Extracted data entries ▸
────────────────

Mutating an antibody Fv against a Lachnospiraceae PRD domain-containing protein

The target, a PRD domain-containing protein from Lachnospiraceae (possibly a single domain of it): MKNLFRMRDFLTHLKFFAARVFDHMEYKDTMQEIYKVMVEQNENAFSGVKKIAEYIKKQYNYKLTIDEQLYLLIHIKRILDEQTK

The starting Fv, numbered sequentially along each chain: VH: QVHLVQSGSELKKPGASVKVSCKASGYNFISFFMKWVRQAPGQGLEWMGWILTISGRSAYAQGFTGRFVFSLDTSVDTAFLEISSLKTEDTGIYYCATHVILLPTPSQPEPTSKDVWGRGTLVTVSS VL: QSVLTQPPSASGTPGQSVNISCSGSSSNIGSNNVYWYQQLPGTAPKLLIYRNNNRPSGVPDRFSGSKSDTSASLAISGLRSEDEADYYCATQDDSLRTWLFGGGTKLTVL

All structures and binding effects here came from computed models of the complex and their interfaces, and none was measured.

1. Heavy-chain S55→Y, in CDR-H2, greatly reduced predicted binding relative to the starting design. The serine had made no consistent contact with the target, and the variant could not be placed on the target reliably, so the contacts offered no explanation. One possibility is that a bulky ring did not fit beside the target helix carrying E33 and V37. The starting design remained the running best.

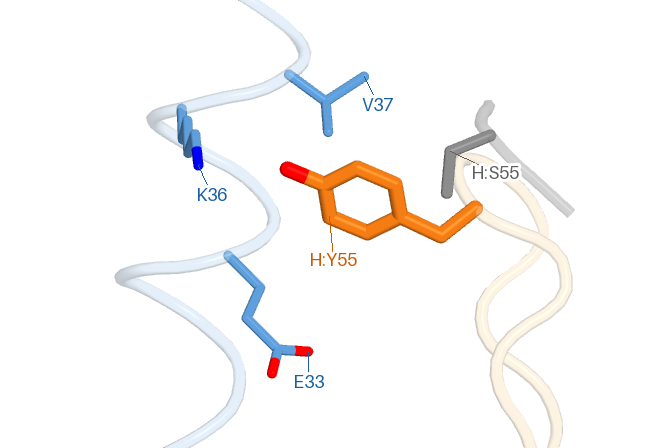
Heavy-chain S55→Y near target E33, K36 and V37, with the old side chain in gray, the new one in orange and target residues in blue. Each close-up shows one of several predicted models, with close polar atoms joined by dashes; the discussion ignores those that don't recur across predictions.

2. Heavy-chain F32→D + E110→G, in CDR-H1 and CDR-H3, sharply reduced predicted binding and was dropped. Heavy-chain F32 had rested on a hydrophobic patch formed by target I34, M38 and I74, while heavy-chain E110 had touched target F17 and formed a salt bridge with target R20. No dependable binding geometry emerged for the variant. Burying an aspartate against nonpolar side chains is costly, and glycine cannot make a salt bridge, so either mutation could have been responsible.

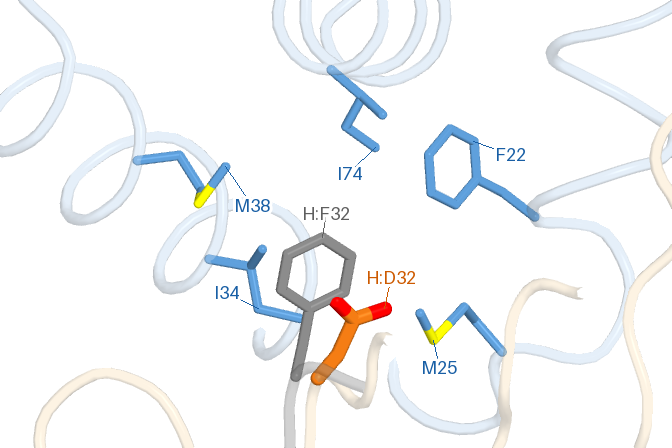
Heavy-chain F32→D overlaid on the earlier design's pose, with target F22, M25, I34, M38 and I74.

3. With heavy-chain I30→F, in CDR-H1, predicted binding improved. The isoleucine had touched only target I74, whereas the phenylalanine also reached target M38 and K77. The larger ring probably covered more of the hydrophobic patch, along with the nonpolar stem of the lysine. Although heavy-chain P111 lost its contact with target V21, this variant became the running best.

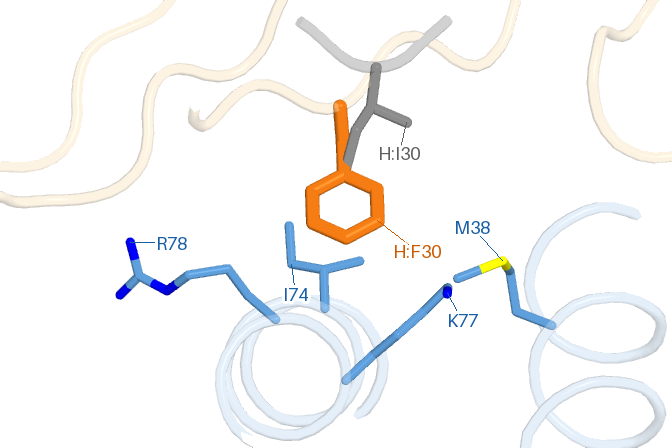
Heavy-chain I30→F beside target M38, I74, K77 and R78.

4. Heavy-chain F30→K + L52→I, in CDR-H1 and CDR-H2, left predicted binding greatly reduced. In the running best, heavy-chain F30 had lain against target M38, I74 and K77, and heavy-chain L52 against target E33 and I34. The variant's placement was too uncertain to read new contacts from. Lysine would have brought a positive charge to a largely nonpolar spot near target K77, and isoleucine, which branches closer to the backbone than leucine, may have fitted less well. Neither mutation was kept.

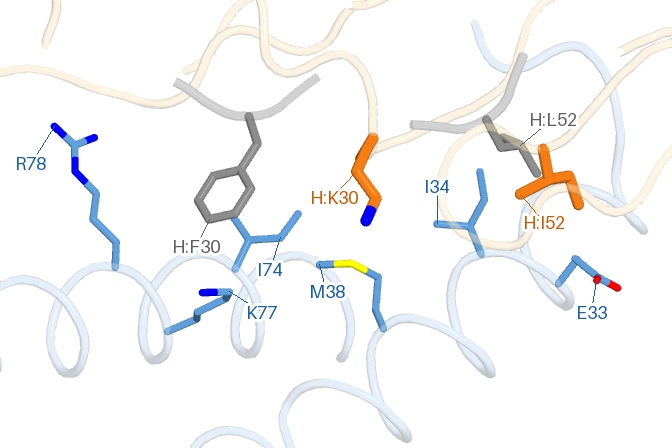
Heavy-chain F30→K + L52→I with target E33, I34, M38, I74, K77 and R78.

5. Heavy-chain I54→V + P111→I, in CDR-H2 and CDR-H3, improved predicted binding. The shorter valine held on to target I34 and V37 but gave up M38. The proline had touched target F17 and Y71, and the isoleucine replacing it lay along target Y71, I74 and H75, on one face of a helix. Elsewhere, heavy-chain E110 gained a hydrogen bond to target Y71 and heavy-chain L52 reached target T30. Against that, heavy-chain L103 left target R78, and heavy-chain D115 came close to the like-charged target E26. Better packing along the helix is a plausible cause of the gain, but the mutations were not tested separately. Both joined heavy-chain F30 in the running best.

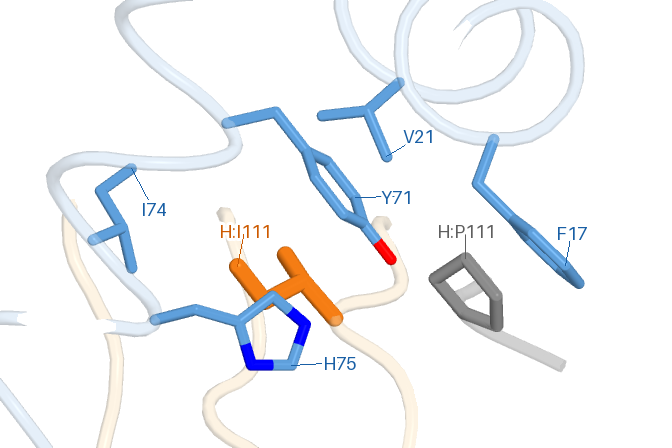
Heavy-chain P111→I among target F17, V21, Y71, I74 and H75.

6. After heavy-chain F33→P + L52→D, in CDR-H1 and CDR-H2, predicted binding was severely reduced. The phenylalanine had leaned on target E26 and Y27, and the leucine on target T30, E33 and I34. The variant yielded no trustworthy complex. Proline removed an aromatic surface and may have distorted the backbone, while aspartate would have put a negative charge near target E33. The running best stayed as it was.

────────────────

Exercise ▸
Which lines above contain the word "domain"? Copy each of them.

Finished task ▸
Mutating an antibody Fv against a Lachnospiraceae PRD domain-containing protein
The target, a PRD domain-containing protein from Lachnospiraceae (possibly a single domain of it): MKNLFRMRDFLTHLKFFAARVFDHMEYKDTMQEIYKVMVEQNENAFSGVKKIAEYIKKQYNYKLTIDEQLYLLIHIKRILDEQTK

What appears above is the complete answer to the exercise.